La démarche a démarré par l’interne, dans les services municipaux, puis s’est progressivement ouverte aux acteurs de la ville : associations, acteurs économiques. «  Ici, à Roubaix, la première problématique était la mobilisation des services en interne », explique Audrey Leclercq. La mobilisation des services est exercée par les trois personnes de la mission développement durable, qui travaillent avec 90 % des services. Le service développement durable joue le rôle de pilote, de co-animateur et accompagne les services qui ont la charge de mener leurs propres actions.

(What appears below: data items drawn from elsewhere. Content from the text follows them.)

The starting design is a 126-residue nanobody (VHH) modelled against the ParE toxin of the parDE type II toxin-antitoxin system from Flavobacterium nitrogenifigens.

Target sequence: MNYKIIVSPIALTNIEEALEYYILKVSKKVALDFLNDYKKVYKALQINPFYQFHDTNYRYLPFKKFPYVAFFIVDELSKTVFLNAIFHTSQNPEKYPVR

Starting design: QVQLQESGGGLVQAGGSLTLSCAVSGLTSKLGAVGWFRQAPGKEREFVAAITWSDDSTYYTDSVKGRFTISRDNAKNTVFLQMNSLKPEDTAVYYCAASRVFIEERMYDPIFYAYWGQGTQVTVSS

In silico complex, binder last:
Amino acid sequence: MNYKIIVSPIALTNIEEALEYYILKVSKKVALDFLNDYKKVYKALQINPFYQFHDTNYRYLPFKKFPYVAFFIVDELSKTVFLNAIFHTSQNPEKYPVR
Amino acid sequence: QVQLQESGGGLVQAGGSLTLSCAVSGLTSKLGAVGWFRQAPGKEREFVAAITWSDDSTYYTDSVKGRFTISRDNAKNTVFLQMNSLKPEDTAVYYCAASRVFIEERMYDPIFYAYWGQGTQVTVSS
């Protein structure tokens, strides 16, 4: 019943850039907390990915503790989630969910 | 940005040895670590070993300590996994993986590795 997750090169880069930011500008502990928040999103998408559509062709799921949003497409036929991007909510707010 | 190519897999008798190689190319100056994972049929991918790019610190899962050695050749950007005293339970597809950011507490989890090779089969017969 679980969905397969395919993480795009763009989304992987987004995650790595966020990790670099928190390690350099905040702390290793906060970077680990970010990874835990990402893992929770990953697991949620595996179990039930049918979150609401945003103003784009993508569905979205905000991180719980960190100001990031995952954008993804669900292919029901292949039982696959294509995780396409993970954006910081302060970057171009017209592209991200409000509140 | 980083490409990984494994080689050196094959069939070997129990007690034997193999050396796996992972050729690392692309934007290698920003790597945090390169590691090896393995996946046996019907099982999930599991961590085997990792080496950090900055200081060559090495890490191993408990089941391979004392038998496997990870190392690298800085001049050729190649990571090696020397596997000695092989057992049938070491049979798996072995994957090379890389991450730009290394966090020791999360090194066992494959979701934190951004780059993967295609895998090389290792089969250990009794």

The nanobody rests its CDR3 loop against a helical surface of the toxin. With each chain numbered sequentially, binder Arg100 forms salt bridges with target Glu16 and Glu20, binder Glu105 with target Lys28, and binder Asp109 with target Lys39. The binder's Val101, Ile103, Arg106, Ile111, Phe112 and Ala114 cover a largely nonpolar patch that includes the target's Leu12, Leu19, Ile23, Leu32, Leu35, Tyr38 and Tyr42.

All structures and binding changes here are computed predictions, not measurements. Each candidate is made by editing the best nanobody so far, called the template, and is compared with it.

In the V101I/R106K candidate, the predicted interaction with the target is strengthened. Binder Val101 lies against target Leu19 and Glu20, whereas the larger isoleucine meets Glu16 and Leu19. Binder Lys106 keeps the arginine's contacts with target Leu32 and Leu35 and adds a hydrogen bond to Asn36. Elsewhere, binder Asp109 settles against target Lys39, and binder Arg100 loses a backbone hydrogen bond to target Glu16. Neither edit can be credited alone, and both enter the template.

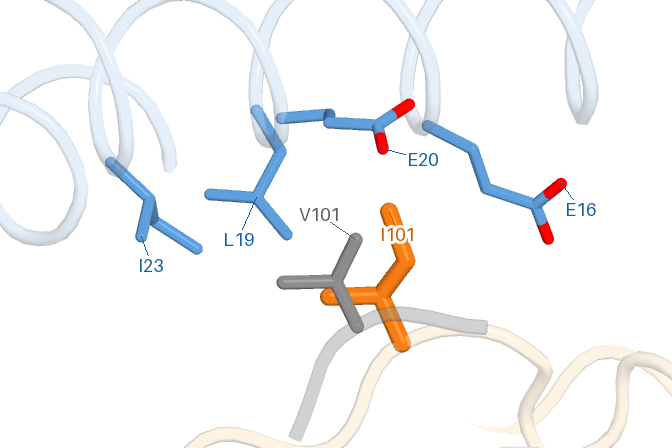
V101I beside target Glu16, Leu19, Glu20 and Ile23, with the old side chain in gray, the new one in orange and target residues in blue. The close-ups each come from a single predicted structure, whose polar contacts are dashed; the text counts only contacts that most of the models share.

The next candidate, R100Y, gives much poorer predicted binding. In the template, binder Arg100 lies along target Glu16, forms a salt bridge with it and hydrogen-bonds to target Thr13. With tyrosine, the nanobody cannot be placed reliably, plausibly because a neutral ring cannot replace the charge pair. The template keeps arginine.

La Ville a aussi rapidement été repérée par les acteurs extérieurs comme pouvant jouer un rôle de partenaire. Les projets de développement durable sont donc à la fois proposés par les acteurs économiques et sociaux et par la Ville. « Les acteurs économiques viennent nous voir de manière plus naturelle et progressivement on tisse des relations avec eux (…). La mobilisation vient aussi bien du fait de la ville que de leur propre initiative », explique la chargée de mission. Le service fait participer les associations au comité technique des projets et les accompagne dans la mise en place de leurs actions lorsqu’elles manquent de qualification dans le domaine du développement durable. La démocratie participative a pu s’appuyer sur l’expérience ancienne de la ville en matière de mobilisation et d’écoute des habitants.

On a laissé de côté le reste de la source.